Another witness, Olly Foster, told the BBC that he heard people shouting “run, run, there’s a guy literally stabbing everyone” and initially thought it was a Halloween-related prank. But passengers then started pushing through the carriage, Foster said, adding that his hand was “covered in blood” from stains on a chair he had been leaning on.
Foster said he saw an older man block the assailant from stabbing a younger girl, adding the attack “felt like forever” though it lasted only minutes.
Another witness told The Times there was “blood everywhere” as people hid in the washrooms.
Forty-eight-year-old Dayna Arnold told The Telegraph that she saw the attacker coming at her with the knife. “I said, ‘please, please don’t’. Then something changed in his eyes and he said, ‘the devil’s not going to win’,” she said.
Who’s the suspect in the train stabbing?
After the train stopped at Huntingdon, a man dressed in black, brandishing a huge kitchen knife, was seen walking down the platform. He was later seen shouting “kill me, kill me” as he was tasered and wrestled to the ground by armed police officers.
Video footage taken by a taxi driver who was waiting to pick up a passenger near the front of the station in Cambridgeshire shows the man being electrocuted as five armed cops tackle him to the ground. The footage also shows the officers shouting ‘give me your f***ing hands’ as they try to put him in handcuffs.
While the man’s identity hasn’t been revealed so far, he is reported to be a black British national and is 32-year-old. “He is from Peterborough and it is known that he boarded the train at Peterborough station,” in eastern England, the police added in their late Sunday update.

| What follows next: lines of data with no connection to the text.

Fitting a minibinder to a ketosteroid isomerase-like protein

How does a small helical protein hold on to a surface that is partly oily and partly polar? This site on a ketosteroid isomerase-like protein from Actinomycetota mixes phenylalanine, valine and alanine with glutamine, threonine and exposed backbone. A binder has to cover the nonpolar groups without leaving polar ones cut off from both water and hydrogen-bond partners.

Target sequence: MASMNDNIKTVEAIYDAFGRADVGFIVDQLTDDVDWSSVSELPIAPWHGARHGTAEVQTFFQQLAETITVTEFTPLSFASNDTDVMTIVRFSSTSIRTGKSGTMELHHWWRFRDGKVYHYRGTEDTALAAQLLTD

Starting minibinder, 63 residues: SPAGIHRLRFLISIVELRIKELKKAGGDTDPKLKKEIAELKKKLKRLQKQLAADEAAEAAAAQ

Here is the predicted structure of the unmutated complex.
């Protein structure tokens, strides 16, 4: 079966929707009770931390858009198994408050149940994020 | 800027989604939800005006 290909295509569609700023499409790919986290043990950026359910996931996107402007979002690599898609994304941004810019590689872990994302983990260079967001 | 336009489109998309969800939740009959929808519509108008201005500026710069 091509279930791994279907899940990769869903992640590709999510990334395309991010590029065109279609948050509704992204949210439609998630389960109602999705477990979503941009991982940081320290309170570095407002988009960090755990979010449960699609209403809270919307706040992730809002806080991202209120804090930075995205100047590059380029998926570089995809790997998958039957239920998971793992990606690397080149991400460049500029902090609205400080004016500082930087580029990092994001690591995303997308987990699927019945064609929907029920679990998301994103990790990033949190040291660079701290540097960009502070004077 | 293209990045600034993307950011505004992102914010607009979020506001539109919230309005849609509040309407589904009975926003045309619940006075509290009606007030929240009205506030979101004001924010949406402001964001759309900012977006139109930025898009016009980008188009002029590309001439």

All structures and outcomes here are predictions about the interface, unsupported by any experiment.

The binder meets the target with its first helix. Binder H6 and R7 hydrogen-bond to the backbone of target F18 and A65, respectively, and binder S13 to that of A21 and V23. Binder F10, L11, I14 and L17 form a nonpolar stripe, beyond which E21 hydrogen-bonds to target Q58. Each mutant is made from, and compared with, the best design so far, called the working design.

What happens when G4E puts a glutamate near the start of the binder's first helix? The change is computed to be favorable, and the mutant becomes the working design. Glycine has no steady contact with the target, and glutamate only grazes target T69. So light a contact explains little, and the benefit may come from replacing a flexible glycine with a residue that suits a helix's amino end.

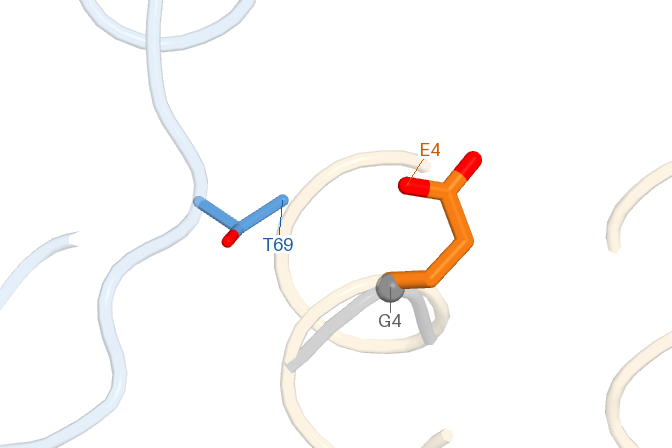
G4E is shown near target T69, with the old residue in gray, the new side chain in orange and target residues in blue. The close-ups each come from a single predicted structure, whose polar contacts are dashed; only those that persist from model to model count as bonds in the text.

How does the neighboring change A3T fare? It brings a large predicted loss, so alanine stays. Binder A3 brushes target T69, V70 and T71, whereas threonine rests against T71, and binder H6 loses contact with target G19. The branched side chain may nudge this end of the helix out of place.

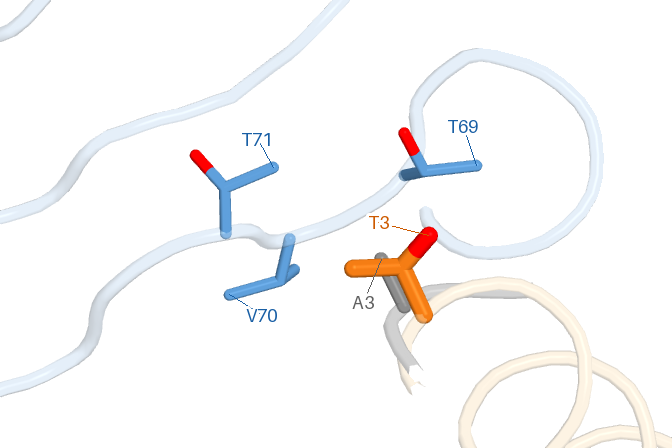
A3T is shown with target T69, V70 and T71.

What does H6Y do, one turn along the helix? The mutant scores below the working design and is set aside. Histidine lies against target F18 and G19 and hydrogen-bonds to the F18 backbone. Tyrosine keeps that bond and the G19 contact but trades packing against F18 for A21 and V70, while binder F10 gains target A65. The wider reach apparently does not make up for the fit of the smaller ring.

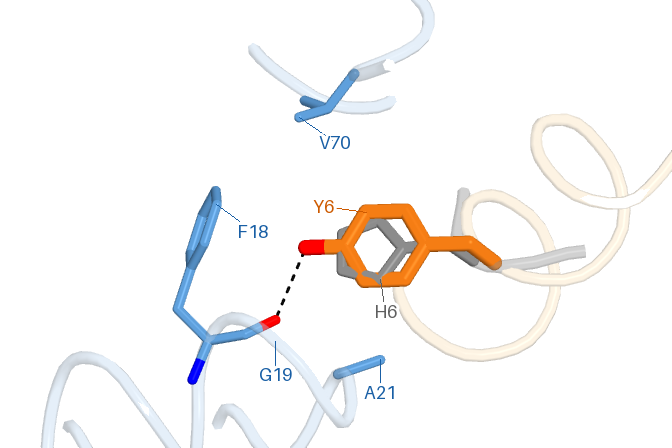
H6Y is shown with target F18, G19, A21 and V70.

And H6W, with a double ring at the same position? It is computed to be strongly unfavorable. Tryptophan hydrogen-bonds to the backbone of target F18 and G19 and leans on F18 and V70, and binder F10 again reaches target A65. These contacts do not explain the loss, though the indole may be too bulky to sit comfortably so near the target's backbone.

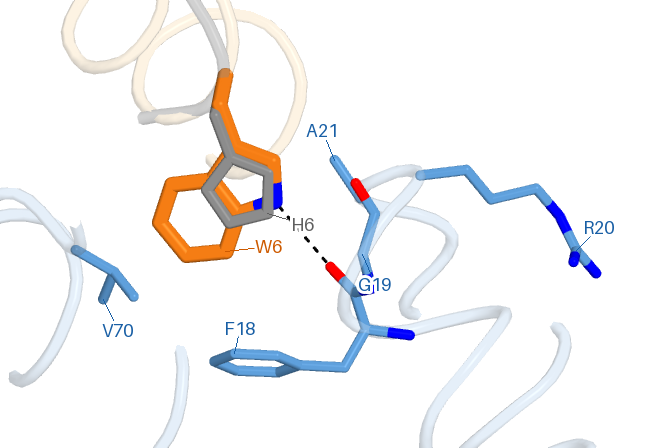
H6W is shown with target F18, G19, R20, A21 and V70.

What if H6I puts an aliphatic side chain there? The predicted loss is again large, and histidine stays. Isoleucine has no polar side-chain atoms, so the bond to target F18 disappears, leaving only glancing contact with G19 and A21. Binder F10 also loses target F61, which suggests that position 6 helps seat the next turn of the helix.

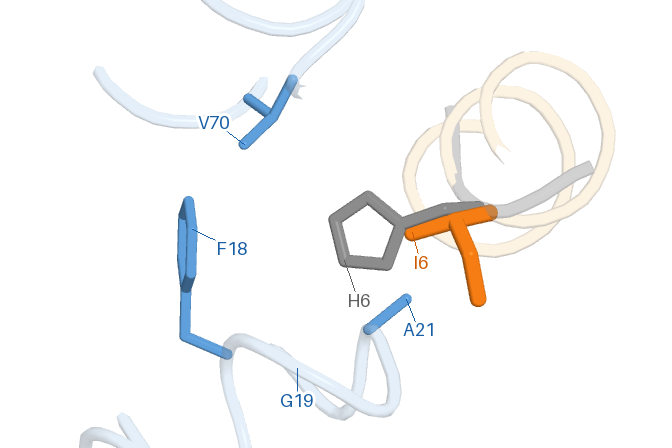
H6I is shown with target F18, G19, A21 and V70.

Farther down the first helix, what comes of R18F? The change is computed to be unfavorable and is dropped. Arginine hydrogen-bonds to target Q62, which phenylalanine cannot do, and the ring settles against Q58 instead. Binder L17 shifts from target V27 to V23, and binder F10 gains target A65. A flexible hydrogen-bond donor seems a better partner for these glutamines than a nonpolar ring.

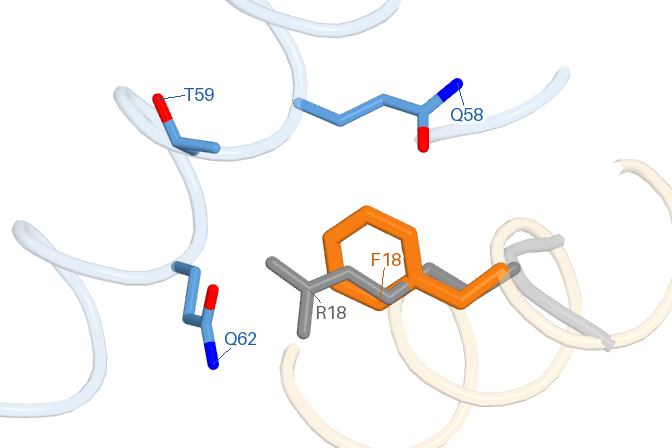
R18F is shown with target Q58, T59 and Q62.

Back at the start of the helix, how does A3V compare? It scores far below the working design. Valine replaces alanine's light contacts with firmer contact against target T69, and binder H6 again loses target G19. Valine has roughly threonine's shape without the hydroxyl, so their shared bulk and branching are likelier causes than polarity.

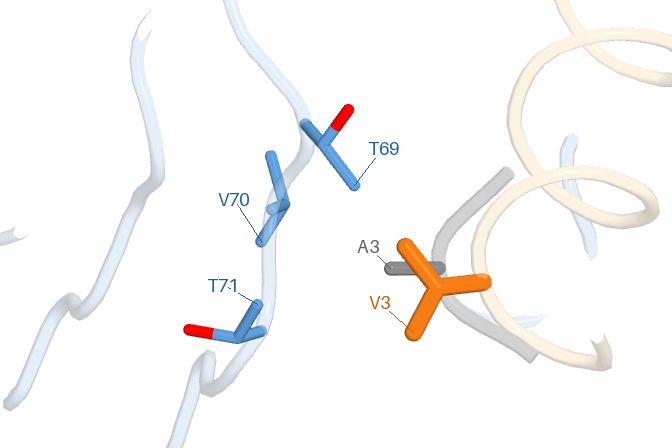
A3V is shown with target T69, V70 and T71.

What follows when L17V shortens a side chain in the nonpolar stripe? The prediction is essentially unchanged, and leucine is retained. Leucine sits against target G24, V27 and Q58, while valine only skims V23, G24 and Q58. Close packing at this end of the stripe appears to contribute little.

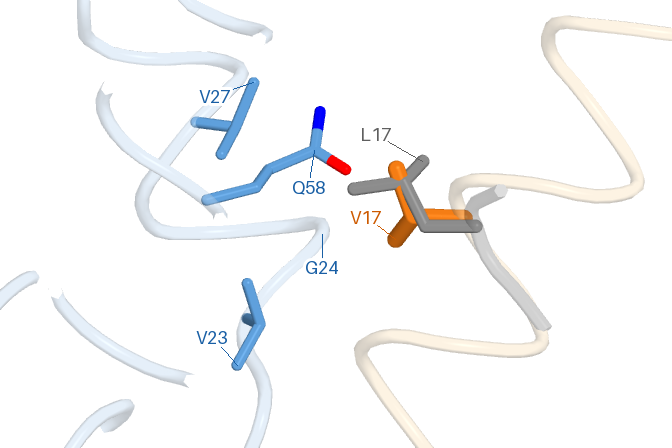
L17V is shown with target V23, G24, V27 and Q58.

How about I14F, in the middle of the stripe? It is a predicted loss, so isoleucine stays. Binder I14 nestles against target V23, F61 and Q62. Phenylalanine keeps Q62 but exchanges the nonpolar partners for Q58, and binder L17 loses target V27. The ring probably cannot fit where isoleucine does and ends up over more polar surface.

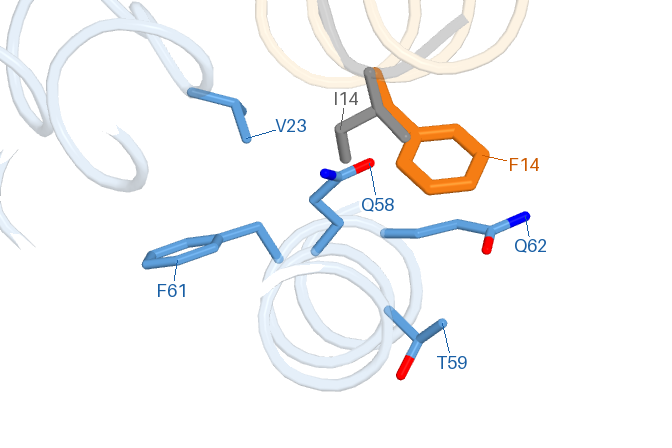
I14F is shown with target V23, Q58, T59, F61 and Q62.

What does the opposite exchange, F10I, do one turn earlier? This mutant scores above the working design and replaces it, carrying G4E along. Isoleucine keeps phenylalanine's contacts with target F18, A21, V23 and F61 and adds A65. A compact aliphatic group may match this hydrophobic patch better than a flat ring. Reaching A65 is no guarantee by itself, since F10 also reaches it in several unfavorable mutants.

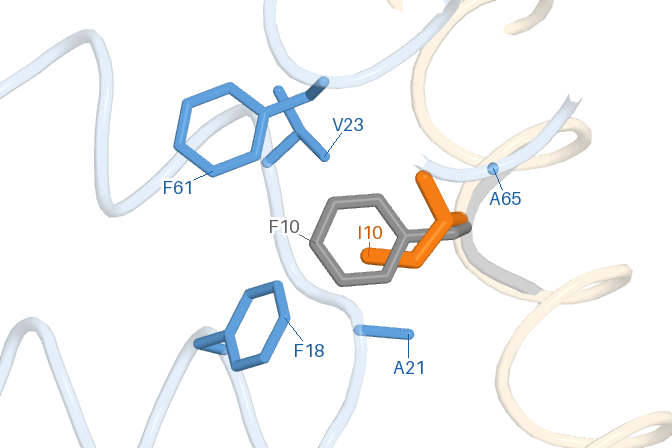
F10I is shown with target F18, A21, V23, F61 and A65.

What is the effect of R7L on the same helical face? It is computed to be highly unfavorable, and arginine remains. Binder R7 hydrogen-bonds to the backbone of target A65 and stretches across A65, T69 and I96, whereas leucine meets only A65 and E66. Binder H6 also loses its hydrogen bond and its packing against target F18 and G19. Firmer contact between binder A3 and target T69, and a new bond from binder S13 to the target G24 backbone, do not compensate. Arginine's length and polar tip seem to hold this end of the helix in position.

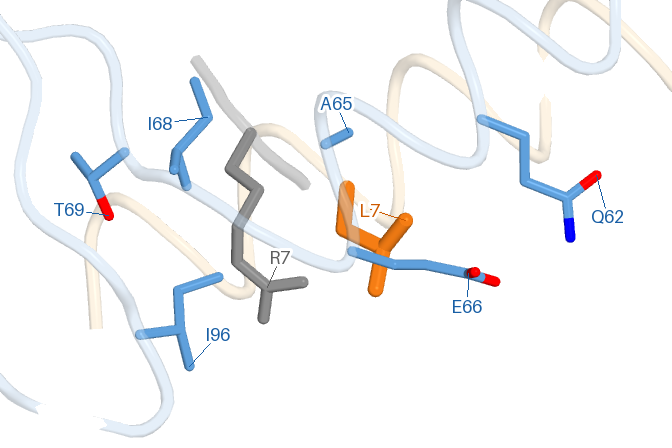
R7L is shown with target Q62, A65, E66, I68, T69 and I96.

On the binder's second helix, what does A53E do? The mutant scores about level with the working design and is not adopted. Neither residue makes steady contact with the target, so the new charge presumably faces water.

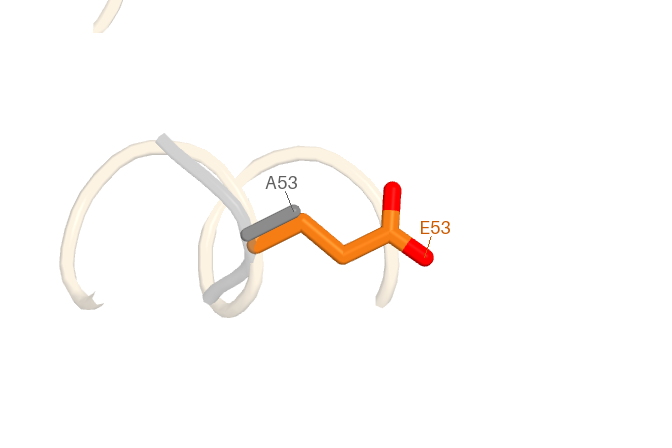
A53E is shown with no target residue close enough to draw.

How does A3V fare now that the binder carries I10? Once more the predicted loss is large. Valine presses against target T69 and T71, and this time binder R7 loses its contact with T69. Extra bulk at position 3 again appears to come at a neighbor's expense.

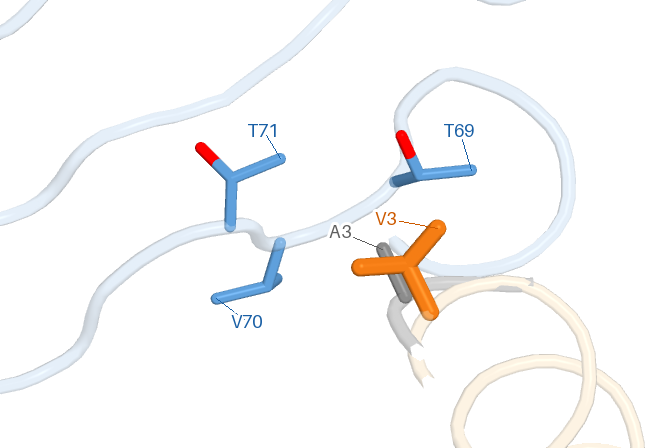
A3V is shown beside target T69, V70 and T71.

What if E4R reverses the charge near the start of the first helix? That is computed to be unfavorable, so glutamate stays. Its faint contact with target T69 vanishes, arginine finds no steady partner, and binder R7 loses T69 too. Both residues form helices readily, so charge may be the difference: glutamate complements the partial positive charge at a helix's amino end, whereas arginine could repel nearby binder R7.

Superintendent John Loveless from the British Transport Police said that the attack’s motive was still being probed, but added that “at this stage, there is nothing to suggest this is a terrorist incident”.
Interestingly, the authorities had made another arrest too — a 35-year-old from London. However, he was later released with no further action.
What have the reactions been to the stabbings?
Britain’s King Charles said he was “truly appalled and shocked to hear of the dreadful knife attack”, adding: “Our deepest sympathy and thoughts are with all those affected, and their loved ones.”
Meanwhile, Britain’s Prime Minister Keir Starmer paid tribute to the “exceptional bravery” of staff and passengers on the train as well as the “utmost professionalism” of the emergency services, whose actions he said had “saved lives”.
Conservative leader Kemi Badenoch said she was “horrified” by the attack, saying: “I can only imagine how frightening it must have been to be in an enclosed environment with someone rampaging in that fashion.” She further urged people not to speculate about the incident, while questioning why “we’re seeing more and more violence on our streets” despite efforts to tackle knife crime.
Moreover, a source from the government was quoted as telling the media that there will be a “surge” of extra policing, including on trains, with officers stationed “across as much of the network” as possible today and tomorrow at least. “They usually focus on stations, but it is important to reassure passengers.”